- Data section:
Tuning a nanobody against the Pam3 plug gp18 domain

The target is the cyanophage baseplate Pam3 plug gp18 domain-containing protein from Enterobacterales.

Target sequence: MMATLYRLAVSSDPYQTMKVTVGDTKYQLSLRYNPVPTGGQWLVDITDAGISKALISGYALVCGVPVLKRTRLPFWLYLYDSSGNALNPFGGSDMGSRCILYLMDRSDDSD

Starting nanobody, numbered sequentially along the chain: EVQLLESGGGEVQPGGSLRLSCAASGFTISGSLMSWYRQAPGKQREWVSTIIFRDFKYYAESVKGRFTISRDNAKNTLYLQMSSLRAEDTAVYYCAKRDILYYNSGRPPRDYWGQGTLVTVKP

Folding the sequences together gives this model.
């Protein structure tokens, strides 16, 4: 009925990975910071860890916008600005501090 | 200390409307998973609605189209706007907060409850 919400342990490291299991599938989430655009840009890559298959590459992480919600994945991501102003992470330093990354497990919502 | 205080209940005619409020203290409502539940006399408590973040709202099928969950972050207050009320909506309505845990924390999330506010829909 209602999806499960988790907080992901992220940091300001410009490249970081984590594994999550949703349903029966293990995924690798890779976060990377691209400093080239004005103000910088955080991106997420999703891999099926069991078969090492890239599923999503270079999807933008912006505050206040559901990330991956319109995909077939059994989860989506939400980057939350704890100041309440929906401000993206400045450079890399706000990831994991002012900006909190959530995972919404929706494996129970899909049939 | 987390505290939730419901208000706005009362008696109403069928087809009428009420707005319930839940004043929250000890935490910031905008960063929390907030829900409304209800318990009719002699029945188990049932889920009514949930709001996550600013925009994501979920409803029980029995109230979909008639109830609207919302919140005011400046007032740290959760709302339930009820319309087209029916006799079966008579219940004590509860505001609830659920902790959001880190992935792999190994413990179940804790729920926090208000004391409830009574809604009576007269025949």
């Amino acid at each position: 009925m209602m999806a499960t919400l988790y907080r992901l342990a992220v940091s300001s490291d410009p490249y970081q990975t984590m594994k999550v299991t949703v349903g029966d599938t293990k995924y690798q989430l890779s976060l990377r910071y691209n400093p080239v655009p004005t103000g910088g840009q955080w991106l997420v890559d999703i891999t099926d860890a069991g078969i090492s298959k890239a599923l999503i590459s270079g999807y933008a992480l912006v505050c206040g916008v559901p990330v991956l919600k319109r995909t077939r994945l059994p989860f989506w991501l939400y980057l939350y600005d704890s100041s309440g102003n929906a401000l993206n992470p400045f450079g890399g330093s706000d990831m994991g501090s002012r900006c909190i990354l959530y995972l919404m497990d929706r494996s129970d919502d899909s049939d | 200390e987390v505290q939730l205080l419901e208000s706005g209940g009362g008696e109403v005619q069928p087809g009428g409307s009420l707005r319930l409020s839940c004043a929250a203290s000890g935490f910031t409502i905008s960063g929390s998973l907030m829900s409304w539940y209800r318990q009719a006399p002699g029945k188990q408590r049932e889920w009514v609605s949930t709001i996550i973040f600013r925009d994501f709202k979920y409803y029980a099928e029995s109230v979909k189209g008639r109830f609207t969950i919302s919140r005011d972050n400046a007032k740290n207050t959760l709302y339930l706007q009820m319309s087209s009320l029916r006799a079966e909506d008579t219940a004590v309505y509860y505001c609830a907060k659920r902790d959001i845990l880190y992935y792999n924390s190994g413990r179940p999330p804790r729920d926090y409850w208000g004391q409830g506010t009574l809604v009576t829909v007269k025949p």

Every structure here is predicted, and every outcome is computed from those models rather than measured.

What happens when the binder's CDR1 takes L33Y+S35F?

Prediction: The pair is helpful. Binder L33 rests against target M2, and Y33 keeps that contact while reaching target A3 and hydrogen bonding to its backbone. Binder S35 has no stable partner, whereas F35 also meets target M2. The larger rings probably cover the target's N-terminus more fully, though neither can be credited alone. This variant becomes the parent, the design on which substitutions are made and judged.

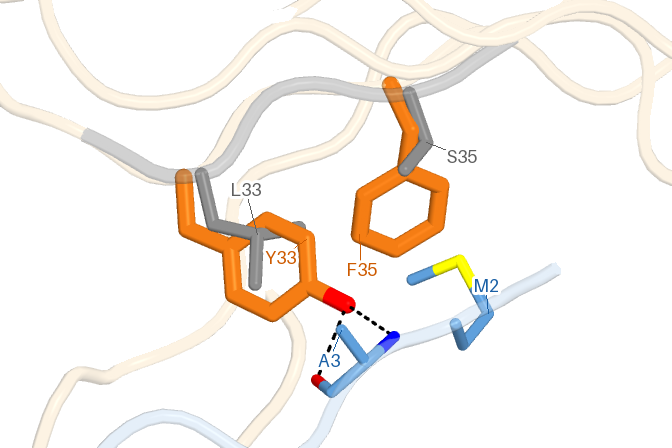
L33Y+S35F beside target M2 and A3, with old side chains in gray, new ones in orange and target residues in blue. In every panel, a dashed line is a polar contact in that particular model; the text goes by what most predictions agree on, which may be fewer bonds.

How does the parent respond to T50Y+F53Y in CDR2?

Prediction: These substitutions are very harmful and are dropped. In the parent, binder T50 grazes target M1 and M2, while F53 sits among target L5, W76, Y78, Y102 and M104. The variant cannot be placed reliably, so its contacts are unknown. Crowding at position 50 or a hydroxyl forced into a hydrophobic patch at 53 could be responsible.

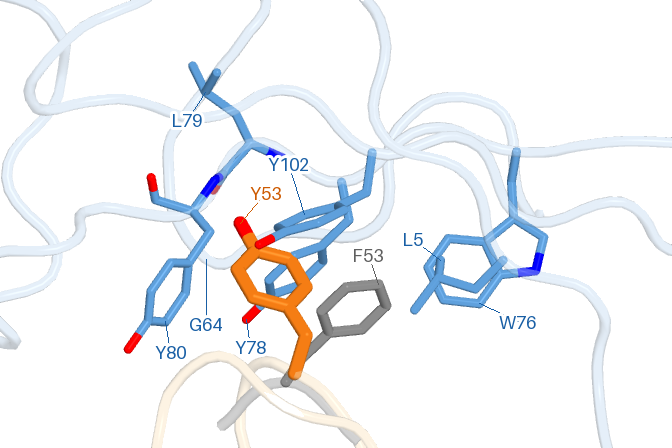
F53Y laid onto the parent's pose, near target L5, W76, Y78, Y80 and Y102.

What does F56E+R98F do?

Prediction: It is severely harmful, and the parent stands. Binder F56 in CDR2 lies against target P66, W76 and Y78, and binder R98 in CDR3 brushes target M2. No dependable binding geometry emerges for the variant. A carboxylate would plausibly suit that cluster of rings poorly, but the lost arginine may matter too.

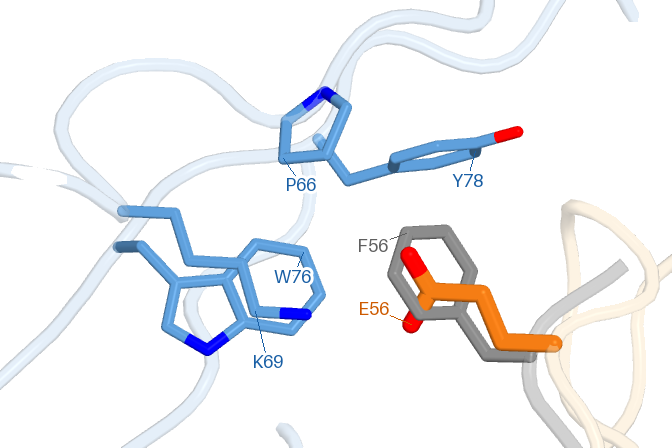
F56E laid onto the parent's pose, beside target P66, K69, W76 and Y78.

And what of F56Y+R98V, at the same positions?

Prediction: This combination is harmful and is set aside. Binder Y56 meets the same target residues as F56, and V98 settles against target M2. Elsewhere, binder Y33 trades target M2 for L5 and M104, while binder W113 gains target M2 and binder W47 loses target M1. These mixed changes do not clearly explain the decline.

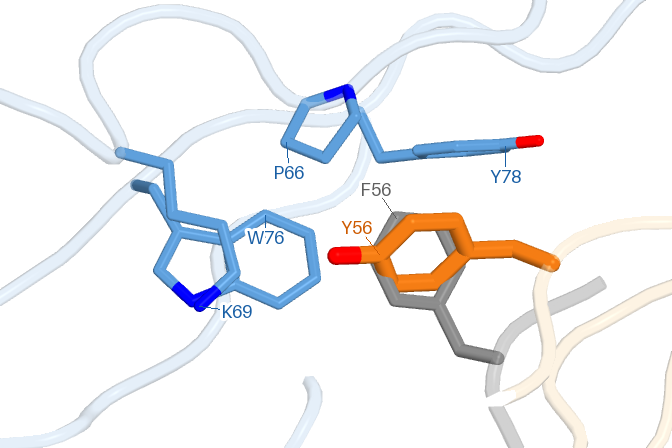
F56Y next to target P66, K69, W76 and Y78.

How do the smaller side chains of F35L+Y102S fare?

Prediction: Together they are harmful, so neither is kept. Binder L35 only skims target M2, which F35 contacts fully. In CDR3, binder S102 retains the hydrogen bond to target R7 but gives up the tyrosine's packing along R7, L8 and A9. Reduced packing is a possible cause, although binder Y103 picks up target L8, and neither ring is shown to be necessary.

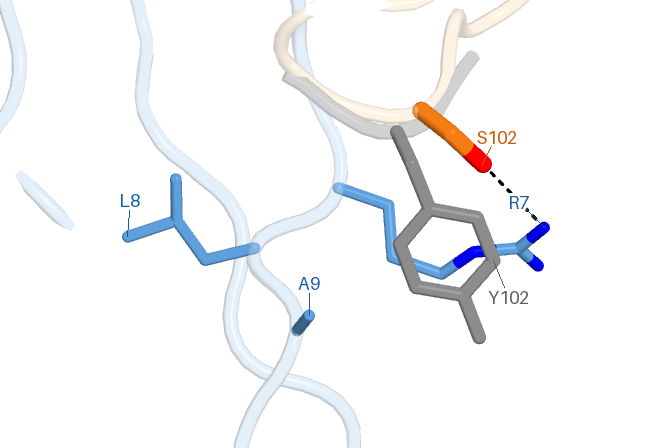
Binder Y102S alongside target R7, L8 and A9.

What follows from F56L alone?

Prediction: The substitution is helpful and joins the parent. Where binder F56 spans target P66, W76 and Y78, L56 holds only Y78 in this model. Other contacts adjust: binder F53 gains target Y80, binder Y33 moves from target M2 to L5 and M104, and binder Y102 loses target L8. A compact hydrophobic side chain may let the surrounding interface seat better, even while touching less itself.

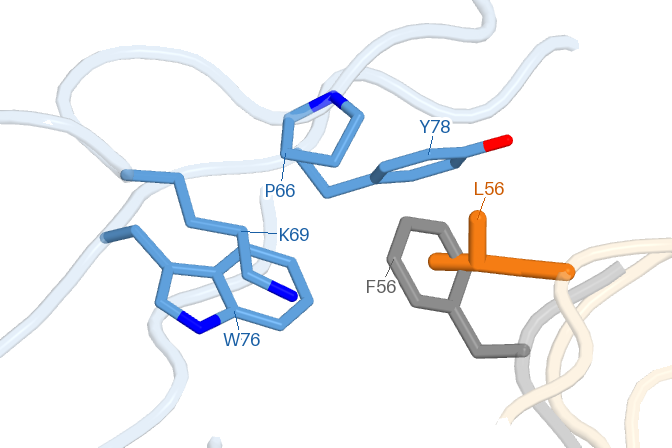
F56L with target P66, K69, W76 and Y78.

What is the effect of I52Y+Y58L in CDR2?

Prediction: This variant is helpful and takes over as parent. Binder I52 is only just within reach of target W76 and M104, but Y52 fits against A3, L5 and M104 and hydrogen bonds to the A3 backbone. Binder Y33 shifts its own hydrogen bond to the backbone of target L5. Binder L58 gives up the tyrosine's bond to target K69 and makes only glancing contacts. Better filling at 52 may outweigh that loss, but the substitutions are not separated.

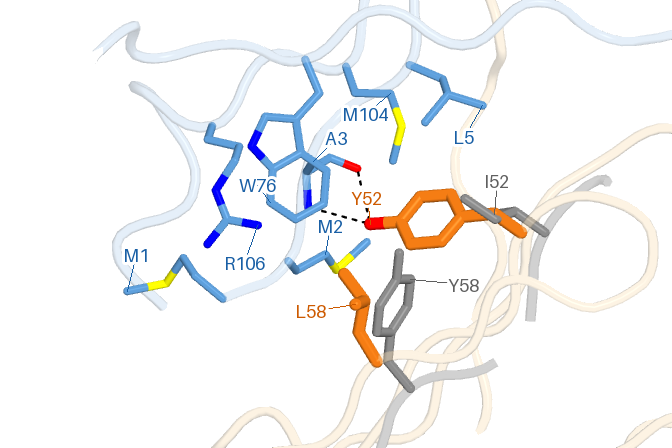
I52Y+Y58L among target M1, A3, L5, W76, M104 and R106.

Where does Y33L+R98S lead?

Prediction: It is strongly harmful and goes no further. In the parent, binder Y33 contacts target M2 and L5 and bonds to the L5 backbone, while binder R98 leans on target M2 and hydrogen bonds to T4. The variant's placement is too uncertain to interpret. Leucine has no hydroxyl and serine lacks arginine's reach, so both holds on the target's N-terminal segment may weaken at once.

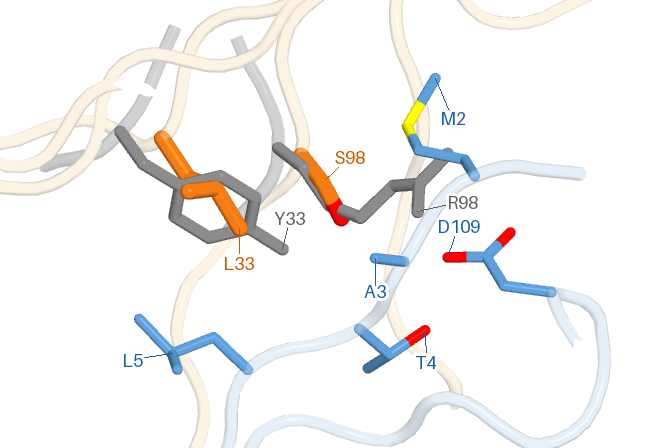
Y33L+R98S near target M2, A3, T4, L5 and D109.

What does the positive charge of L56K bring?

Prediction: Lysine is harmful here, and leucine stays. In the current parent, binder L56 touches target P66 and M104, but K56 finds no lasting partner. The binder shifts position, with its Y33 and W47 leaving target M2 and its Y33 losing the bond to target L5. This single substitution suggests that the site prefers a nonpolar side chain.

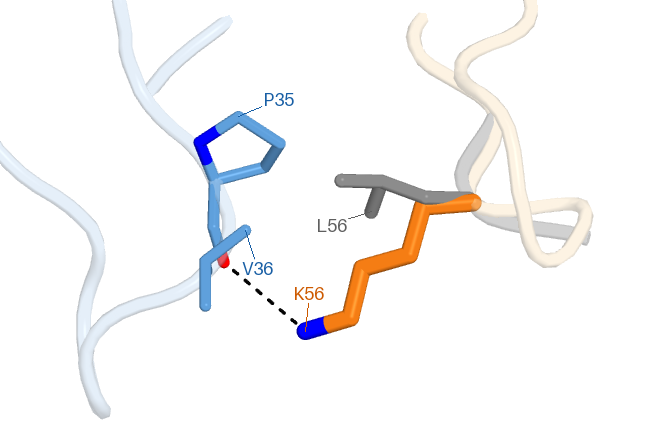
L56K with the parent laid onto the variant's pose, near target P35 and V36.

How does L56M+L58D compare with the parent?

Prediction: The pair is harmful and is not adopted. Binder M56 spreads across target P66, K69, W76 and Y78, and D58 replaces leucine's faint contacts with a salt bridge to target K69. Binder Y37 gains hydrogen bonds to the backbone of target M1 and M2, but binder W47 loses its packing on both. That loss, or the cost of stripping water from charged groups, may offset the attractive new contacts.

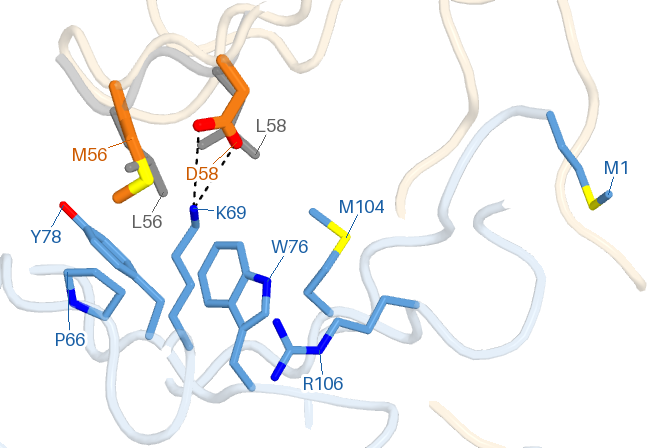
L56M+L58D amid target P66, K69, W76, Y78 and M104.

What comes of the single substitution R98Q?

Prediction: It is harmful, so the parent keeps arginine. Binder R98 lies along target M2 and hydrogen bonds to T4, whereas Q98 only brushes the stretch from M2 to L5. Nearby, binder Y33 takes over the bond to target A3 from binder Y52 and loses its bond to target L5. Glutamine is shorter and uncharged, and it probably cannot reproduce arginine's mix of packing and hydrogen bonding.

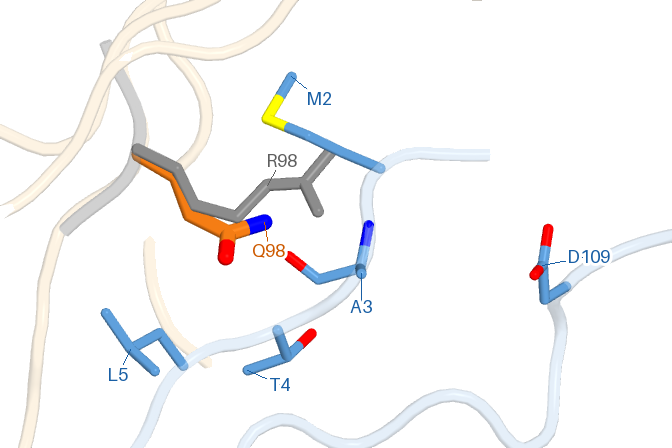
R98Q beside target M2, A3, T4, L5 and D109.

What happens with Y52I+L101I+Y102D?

- Exercise goal: Return, exactly, the lines from the first line of the records above to the line containing "Folding the sequences", both included.

- Your solution:
Tuning a nanobody against the Pam3 plug gp18 domain

The target is the cyanophage baseplate Pam3 plug gp18 domain-containing protein from Enterobacterales.

Target sequence: MMATLYRLAVSSDPYQTMKVTVGDTKYQLSLRYNPVPTGGQWLVDITDAGISKALISGYALVCGVPVLKRTRLPFWLYLYDSSGNALNPFGGSDMGSRCILYLMDRSDDSD

Starting nanobody, numbered sequentially along the chain: EVQLLESGGGEVQPGGSLRLSCAASGFTISGSLMSWYRQAPGKQREWVSTIIFRDFKYYAESVKGRFTISRDNAKNTLYLQMSSLRAEDTAVYYCAKRDILYYNSGRPPRDYWGQGTLVTVKP

Folding the sequences together gives this model.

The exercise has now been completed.